Particle Spectrum and Phenomenology

The characteristic spectrum contains heavy squarks and sleptons with masses possibly near scales discussed in Grand Unified Theory thresholds, and lighter gauginos and higgsinos with masses accessible at colliders such as LHC detectors like ATLAS and CMS. The Higgs boson mass prediction in Split SUSY leverages loop computations akin to those used in Higgs boson studies by the ATLAS and CMS collaborations and in theoretical analyses by Aleksandr Smirnov and Howard Haber. Collider signatures emphasize long-lived gluinos forming R-hadrons in searches performed by LHCb and cosmic-ray experiments analogous to analyses by Pierre Auger Observatory. Flavor and CP observables reference constraints from experiments at KEK and B-factories like Belle II, benefiting from decoupled scalar contributions, while precision electroweak fits connect to datasets from LEP and SLAC National Accelerator Laboratory.

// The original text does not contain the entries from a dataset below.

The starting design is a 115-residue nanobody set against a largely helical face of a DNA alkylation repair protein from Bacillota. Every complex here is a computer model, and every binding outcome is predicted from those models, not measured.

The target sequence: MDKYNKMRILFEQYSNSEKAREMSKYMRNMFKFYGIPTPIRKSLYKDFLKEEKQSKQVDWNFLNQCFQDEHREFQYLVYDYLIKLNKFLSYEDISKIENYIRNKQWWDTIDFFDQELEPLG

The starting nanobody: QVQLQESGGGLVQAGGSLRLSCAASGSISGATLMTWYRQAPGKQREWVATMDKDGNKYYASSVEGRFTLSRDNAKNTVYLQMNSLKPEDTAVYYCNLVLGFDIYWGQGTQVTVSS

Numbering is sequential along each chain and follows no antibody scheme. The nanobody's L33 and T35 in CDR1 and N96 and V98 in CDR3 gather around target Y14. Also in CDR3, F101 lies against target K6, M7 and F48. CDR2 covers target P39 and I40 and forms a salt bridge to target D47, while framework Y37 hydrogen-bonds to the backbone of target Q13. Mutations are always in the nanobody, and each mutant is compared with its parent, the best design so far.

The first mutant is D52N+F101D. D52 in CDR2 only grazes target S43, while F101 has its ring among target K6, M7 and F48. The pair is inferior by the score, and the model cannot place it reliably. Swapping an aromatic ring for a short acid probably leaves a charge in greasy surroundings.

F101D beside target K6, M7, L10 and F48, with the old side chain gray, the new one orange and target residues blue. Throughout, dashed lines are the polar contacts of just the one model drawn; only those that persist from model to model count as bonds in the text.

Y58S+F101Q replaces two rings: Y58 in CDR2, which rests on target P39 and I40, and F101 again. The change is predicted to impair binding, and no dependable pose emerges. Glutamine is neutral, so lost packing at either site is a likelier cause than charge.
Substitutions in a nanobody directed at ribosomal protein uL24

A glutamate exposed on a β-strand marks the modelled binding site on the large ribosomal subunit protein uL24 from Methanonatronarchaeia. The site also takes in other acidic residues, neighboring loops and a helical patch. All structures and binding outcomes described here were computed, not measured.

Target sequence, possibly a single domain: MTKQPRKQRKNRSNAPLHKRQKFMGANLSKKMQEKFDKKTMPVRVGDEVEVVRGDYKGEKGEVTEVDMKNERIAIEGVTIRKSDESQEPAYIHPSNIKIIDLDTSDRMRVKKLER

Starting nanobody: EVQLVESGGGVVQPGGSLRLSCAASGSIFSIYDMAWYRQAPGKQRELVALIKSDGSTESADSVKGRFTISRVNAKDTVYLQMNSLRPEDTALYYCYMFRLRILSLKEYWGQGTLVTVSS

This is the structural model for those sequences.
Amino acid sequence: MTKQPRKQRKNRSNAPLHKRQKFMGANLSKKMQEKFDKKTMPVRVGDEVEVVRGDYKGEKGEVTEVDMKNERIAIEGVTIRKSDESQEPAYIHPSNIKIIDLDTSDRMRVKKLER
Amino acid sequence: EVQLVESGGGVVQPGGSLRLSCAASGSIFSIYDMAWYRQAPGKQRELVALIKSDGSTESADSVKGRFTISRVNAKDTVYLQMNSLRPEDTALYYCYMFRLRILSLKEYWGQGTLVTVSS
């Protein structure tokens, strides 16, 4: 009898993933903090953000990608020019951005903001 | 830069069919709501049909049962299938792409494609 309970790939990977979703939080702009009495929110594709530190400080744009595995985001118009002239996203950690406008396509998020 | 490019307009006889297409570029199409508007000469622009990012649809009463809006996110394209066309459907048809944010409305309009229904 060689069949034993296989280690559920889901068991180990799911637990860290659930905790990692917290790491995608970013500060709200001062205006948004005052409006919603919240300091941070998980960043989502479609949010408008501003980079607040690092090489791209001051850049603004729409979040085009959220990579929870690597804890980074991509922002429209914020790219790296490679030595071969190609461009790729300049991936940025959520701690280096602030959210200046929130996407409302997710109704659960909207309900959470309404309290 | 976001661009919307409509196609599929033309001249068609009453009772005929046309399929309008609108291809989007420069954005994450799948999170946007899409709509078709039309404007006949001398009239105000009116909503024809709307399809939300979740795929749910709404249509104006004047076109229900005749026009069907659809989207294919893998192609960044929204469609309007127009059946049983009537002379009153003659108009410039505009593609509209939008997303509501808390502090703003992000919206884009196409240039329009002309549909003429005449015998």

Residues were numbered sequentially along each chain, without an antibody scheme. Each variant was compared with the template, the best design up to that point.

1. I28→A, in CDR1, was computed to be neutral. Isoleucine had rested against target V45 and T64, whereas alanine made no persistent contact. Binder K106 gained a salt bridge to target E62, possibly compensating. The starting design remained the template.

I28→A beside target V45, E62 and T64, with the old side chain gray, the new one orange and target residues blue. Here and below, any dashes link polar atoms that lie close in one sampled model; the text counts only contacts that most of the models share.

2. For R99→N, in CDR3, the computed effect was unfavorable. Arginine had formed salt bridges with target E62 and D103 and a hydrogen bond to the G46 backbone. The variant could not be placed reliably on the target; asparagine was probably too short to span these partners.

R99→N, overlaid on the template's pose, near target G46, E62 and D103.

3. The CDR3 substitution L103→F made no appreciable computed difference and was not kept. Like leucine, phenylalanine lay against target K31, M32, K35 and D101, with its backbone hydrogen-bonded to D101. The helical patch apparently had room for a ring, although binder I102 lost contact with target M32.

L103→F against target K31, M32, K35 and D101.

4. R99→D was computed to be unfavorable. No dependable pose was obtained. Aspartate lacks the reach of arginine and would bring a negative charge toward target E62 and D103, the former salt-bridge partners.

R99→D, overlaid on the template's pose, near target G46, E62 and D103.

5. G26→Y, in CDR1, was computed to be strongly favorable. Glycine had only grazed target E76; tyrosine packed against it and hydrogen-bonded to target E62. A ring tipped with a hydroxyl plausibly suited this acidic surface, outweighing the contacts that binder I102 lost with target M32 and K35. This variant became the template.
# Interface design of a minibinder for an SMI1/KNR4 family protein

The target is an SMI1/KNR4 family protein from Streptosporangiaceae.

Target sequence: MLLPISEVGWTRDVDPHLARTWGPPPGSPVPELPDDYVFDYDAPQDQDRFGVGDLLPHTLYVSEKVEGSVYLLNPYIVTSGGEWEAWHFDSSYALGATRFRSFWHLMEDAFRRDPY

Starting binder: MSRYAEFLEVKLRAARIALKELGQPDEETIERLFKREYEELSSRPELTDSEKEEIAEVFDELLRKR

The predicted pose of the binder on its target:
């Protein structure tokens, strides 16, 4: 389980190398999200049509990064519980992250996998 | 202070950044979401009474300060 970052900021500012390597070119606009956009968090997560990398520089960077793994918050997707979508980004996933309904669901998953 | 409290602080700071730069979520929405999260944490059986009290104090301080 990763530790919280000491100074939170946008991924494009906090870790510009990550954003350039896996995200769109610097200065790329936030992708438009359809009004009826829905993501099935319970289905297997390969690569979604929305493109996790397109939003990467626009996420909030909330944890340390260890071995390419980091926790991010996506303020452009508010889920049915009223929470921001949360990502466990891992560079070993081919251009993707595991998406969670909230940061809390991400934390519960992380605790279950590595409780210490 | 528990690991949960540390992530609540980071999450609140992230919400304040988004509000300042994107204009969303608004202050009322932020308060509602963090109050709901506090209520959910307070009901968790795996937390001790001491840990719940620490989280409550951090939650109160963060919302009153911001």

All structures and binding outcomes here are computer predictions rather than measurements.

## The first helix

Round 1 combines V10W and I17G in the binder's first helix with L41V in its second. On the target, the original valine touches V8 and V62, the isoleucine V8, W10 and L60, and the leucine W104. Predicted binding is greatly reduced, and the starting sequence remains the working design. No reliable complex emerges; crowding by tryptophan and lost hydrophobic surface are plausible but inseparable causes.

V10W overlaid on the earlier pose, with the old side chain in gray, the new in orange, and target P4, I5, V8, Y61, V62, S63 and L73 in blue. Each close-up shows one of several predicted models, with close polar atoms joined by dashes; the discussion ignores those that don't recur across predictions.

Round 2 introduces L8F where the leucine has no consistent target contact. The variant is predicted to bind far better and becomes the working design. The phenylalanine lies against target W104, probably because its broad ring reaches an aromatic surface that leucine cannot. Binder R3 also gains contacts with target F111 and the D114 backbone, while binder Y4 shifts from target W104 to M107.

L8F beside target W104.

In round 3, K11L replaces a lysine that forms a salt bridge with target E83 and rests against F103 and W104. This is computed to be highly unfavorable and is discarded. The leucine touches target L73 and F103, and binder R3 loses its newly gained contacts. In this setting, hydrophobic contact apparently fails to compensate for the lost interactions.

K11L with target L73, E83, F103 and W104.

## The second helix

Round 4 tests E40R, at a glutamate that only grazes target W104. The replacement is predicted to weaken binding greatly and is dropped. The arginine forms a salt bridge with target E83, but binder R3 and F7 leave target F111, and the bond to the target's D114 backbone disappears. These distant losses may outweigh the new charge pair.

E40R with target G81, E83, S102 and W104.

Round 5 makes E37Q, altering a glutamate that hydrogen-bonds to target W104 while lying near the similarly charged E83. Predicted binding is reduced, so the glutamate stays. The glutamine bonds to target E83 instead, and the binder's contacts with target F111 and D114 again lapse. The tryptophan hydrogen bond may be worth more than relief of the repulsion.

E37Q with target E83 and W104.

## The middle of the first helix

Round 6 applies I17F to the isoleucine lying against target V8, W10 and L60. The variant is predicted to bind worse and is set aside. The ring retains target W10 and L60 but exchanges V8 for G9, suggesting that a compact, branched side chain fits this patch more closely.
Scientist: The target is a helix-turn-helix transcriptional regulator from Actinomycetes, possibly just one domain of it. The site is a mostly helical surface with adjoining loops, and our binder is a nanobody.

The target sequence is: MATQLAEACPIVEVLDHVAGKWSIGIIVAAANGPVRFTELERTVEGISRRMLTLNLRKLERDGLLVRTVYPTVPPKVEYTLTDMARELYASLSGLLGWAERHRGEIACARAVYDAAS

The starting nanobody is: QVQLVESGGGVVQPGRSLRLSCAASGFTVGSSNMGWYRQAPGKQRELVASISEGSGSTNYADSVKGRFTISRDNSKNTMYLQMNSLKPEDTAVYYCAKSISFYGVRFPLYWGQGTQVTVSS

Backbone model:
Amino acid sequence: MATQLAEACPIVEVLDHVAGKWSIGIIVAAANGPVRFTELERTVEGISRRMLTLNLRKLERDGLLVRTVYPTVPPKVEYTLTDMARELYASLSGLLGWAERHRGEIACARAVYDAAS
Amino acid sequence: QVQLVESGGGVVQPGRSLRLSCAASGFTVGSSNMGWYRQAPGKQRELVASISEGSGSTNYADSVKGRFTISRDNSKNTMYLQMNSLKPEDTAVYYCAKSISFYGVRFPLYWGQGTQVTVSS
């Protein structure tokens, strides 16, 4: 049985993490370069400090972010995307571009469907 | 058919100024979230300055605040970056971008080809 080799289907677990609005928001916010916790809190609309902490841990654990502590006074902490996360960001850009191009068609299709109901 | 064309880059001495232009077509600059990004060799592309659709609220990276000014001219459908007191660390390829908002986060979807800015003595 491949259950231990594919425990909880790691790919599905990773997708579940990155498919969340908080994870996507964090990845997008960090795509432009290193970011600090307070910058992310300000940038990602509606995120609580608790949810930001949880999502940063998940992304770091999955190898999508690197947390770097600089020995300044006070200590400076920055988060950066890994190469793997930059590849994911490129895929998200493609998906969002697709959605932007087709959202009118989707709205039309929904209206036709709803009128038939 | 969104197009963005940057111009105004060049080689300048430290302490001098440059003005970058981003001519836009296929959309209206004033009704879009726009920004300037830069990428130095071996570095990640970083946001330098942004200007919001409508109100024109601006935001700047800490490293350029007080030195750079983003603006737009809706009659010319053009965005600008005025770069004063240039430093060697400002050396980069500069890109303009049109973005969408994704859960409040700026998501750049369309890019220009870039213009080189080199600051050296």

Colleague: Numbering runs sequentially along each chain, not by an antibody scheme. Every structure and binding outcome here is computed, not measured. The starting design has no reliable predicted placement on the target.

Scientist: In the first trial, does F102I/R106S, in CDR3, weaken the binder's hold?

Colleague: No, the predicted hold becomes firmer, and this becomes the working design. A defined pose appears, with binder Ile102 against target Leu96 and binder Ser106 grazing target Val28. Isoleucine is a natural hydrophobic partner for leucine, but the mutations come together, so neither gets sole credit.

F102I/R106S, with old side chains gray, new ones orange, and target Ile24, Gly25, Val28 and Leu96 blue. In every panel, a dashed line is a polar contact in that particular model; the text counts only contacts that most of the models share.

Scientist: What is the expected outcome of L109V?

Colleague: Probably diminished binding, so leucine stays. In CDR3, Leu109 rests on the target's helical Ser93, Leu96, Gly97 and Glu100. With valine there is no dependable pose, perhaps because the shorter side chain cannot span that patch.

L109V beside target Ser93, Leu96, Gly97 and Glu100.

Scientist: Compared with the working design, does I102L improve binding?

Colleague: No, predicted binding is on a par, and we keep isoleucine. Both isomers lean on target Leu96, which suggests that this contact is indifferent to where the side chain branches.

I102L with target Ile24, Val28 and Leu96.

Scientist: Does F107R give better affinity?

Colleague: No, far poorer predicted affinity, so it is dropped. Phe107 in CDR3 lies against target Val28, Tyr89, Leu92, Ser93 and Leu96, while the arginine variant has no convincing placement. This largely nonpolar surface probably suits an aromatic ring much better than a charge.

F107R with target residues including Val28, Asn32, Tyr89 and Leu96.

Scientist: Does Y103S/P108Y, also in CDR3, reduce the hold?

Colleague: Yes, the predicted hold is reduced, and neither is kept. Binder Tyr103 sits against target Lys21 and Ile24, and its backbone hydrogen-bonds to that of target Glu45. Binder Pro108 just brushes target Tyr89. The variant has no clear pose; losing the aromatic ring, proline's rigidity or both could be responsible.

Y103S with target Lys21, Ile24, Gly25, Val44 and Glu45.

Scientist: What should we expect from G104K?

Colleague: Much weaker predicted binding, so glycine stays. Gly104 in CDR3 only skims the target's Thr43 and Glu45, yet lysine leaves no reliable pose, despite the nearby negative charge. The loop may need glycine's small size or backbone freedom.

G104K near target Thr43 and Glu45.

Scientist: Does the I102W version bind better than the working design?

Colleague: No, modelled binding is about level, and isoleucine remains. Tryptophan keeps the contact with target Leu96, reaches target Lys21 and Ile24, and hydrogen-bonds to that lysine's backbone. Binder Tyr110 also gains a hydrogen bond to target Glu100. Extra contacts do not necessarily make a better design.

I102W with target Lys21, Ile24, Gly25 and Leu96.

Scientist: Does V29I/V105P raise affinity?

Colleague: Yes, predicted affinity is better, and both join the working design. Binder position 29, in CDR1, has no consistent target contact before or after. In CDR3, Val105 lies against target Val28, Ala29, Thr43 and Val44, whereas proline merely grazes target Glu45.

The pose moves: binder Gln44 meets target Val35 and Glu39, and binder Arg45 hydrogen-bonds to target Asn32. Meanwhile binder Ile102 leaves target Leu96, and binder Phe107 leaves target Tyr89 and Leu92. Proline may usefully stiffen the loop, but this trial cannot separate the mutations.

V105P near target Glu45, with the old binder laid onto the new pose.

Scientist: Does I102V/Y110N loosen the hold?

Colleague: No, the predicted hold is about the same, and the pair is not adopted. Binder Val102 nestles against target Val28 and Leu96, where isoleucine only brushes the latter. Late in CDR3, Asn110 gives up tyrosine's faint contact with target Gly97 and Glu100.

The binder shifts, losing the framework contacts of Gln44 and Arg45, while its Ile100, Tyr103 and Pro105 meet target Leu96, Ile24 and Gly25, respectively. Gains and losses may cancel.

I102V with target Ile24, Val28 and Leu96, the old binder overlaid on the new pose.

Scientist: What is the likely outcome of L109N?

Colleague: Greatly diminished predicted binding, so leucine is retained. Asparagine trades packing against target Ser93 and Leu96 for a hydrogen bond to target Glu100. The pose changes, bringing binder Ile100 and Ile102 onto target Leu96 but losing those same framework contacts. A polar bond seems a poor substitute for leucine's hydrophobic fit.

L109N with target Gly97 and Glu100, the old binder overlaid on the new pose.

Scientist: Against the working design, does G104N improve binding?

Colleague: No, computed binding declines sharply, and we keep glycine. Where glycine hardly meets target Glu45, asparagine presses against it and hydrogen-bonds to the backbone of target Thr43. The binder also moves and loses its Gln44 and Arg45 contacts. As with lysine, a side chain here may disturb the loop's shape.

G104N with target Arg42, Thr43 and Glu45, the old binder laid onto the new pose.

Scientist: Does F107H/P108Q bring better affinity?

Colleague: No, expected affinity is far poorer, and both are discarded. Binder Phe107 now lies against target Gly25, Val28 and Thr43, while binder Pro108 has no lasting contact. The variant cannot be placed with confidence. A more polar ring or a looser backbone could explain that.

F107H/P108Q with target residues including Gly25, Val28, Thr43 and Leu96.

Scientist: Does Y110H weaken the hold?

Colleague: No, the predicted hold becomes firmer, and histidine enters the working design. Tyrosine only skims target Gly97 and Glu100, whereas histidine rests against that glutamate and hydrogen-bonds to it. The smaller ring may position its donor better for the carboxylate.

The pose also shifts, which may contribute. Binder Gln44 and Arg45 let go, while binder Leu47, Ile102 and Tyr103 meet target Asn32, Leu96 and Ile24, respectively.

Cosmology and Dark Matter Implications

Split SUSY provides dark matter candidates in the form of neutralinos, whose relic abundance analysis uses methods developed in WIMP studies and cosmological probes such as Planck (spacecraft) and WMAP. Thermal freeze-out, coannihilation, and nonthermal production scenarios reference frameworks employed in Griest & Seckel calculations and Affleck–Dine baryogenesis discussions. Indirect detection strategies parallel searches by Fermi Gamma-ray Space Telescope and AMS-02, while direct detection experiments like XENONnT and LUX-ZEPLIN set limits on scattering cross sections informed by nuclear matrix element work at Oak Ridge National Laboratory. Connections to early-universe processes examine impacts on reheating temperatures explored in studies at Princeton University and Institute for Advanced Study.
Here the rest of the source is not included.